Later, Raul Brandão, affirmed that José de Alpoim had provided the bombs, arms and money to republican conspirators (something that Alpoim would later admit publicly). João Chagas, who would become Prime Minister during the First Republic, noted:

"Alpoim was who provided the arms for the revolution....we had men, they gave us arms and a good many contos de réis."

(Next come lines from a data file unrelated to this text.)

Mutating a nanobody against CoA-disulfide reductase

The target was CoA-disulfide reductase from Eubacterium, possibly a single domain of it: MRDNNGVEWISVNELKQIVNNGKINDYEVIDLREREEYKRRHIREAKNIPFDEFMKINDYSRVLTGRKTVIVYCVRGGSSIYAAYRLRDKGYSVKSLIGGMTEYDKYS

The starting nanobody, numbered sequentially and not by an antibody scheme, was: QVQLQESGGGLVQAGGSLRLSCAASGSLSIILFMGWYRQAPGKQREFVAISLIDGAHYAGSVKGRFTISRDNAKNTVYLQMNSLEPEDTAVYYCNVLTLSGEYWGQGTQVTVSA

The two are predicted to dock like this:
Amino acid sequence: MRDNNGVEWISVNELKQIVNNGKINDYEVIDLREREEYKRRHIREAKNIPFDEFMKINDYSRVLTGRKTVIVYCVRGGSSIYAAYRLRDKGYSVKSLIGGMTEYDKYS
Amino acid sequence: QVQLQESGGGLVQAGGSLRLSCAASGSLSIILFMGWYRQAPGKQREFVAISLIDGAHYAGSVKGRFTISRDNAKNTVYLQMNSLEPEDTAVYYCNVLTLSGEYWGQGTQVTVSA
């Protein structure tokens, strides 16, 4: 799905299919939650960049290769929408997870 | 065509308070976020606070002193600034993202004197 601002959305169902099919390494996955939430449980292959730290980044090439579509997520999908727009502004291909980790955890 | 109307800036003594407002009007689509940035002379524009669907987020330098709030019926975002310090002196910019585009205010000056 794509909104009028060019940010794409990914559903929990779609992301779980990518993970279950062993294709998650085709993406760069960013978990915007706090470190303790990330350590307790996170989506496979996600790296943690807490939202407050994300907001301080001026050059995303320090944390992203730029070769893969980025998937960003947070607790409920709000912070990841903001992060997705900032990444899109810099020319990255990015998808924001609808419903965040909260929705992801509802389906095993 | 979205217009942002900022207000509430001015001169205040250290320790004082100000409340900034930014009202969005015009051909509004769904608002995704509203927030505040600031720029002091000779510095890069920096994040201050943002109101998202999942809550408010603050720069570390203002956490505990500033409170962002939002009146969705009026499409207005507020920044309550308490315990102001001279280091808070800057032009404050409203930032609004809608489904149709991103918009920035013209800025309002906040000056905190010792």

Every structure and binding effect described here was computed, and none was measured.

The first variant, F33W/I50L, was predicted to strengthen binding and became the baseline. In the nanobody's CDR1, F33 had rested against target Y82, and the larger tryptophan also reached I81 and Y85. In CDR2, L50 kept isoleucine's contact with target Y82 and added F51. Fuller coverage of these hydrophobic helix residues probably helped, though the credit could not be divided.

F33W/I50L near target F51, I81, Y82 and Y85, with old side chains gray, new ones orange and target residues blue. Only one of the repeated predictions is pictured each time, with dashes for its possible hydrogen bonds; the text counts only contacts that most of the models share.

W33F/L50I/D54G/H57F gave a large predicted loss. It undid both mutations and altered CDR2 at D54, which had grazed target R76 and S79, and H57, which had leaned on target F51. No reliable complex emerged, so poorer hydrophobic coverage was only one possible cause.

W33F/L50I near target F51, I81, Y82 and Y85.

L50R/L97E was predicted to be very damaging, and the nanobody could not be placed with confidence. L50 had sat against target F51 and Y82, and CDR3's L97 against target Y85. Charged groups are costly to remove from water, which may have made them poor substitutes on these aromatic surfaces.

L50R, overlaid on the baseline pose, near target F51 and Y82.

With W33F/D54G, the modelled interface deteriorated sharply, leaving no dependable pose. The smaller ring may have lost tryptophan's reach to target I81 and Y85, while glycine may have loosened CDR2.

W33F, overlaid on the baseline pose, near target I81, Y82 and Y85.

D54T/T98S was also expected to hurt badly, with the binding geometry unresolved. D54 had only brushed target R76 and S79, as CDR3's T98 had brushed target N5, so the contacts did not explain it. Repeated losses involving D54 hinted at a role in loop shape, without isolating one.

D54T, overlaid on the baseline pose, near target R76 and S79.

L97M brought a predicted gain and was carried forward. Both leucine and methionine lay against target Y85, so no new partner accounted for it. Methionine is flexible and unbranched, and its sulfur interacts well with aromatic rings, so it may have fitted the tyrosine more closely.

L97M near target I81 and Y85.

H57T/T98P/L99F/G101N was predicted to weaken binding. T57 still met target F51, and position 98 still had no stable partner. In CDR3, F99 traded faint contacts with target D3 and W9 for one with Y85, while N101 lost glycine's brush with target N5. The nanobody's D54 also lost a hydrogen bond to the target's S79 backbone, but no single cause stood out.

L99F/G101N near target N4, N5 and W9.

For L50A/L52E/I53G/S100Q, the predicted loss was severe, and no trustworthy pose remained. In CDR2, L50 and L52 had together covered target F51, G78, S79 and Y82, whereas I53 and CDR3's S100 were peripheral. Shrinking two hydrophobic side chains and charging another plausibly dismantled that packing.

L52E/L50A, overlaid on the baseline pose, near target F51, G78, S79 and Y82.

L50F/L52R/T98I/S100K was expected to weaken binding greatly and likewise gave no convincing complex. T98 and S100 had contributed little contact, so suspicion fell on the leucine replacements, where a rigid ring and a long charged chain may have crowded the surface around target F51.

During the attempted Municipal Library Elevator Coup on January 28, 1908, he took refuge at the home of the Regenerator politician António Teixeira de Sousa, before escaping into exile in Salamanca.

===After the Republic===
When the First Portuguese Republic was declared in 1910, he returned to Portugal, dissolved Progressive Dissidence, and joined the new regime. Alpoim moved from a position as the Attorney-General of the Crown to adjunct to the Attorney-General of the Republic, but was initially ostracized politically. He considered himself a professional revolutionary, at one time declaring "I want and desire power, for power's sake", but he ended his political life as the Republican government representative on the board of Companhia do Niassa. At this point, he was removed from the establishment and politics, although his friends would later note that politics was the only thing that really interested him.

In addition to his fluent oratory and spontaneity, he was a brilliant journalist for his time (his O Primeiro de Janeiro is notable); he was one of the founders of the Correio Português, he directed O Dia and collaborated on the Correio da Noite, Novidades, O Repórter and other newspapers.

==Later life==
He married D. Maria do Carmo de Tovar Pereira Coutinho de Vilhena e Menezes, and raised two sons (Bernardo de Alpoim and Egas de Alpoim) who were notable officers in the Navy.

At a time when he was becoming a vocal critic of the participation of Portugal in World War I, he died in Lisbon on December 15, 1916. The public garden in Mesão Frio, along an avenue that bears his name (Avenida Conselheiro José Maria Alpoim) and in front of the municipal grounds, a bust of José Maria de Alpoim was erected in 1923.